TASK GOAL — Among the records that follow, set down only the lines from the one containing "Swap in G103I, in" to the one containing "G103I laid onto", both included, exactly.

[THE RECORDS — start]

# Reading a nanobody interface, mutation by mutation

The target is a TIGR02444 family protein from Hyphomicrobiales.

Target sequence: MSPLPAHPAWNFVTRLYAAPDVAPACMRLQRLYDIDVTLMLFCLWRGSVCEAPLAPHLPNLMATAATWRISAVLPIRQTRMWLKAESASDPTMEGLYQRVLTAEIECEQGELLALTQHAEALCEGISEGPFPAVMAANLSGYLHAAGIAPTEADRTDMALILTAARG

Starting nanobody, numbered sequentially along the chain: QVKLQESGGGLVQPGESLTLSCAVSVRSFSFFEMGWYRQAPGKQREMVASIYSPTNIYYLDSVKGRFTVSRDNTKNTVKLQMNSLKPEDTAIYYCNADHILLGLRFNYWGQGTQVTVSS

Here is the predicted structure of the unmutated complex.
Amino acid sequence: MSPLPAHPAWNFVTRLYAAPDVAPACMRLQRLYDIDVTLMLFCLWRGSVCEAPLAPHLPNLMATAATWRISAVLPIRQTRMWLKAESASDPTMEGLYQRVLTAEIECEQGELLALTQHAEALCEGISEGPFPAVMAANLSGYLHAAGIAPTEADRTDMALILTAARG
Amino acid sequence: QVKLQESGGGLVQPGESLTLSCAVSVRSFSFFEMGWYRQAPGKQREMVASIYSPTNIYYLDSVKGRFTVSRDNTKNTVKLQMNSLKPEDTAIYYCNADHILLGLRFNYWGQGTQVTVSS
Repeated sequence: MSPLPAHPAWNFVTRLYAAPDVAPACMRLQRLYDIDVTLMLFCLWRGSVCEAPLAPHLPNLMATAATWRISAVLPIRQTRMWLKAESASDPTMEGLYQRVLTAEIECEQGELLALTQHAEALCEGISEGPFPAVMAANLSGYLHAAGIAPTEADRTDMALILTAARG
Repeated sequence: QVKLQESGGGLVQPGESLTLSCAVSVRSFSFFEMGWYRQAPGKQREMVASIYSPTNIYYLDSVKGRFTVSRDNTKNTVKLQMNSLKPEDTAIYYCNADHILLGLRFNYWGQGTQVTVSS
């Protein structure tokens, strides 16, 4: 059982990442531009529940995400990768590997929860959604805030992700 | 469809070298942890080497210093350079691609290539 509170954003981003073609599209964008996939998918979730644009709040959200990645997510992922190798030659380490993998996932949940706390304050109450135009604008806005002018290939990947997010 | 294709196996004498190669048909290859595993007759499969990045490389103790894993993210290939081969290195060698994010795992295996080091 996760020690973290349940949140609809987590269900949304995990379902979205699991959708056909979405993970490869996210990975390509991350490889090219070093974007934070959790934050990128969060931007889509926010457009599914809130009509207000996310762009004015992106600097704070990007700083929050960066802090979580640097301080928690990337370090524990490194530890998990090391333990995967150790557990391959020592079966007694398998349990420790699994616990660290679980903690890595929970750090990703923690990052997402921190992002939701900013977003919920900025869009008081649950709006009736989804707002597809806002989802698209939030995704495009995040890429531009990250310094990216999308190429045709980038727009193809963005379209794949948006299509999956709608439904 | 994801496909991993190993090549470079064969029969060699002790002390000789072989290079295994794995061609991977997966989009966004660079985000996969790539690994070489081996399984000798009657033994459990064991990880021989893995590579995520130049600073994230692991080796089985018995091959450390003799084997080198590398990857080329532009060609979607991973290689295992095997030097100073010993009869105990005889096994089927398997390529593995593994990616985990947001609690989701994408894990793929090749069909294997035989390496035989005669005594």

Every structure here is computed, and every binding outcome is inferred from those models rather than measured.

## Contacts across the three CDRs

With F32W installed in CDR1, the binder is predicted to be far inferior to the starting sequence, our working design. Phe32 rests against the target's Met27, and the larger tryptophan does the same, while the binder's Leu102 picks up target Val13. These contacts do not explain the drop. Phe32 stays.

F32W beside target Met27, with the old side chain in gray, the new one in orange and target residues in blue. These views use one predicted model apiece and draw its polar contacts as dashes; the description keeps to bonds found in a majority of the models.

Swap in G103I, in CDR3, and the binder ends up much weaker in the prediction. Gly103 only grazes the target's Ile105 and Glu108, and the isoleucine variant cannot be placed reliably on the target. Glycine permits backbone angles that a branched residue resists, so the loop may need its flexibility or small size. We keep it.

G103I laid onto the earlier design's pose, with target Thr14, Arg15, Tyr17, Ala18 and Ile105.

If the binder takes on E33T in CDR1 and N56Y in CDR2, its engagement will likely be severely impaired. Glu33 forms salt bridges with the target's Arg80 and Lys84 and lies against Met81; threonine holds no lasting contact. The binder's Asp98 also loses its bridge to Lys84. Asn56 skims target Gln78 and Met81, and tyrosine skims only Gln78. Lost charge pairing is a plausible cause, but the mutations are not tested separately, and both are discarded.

[THE RECORDS — finish]

ANSWER TO THIS PROBLEM —
Swap in G103I, in CDR3, and the binder ends up much weaker in the prediction. Gly103 only grazes the target's Ile105 and Glu108, and the isoleucine variant cannot be placed reliably on the target. Glycine permits backbone angles that a branched residue resists, so the loop may need its flexibility or small size. We keep it.

G103I laid onto the earlier design's pose, with target Thr14, Arg15, Tyr17, Ala18 and Ile105.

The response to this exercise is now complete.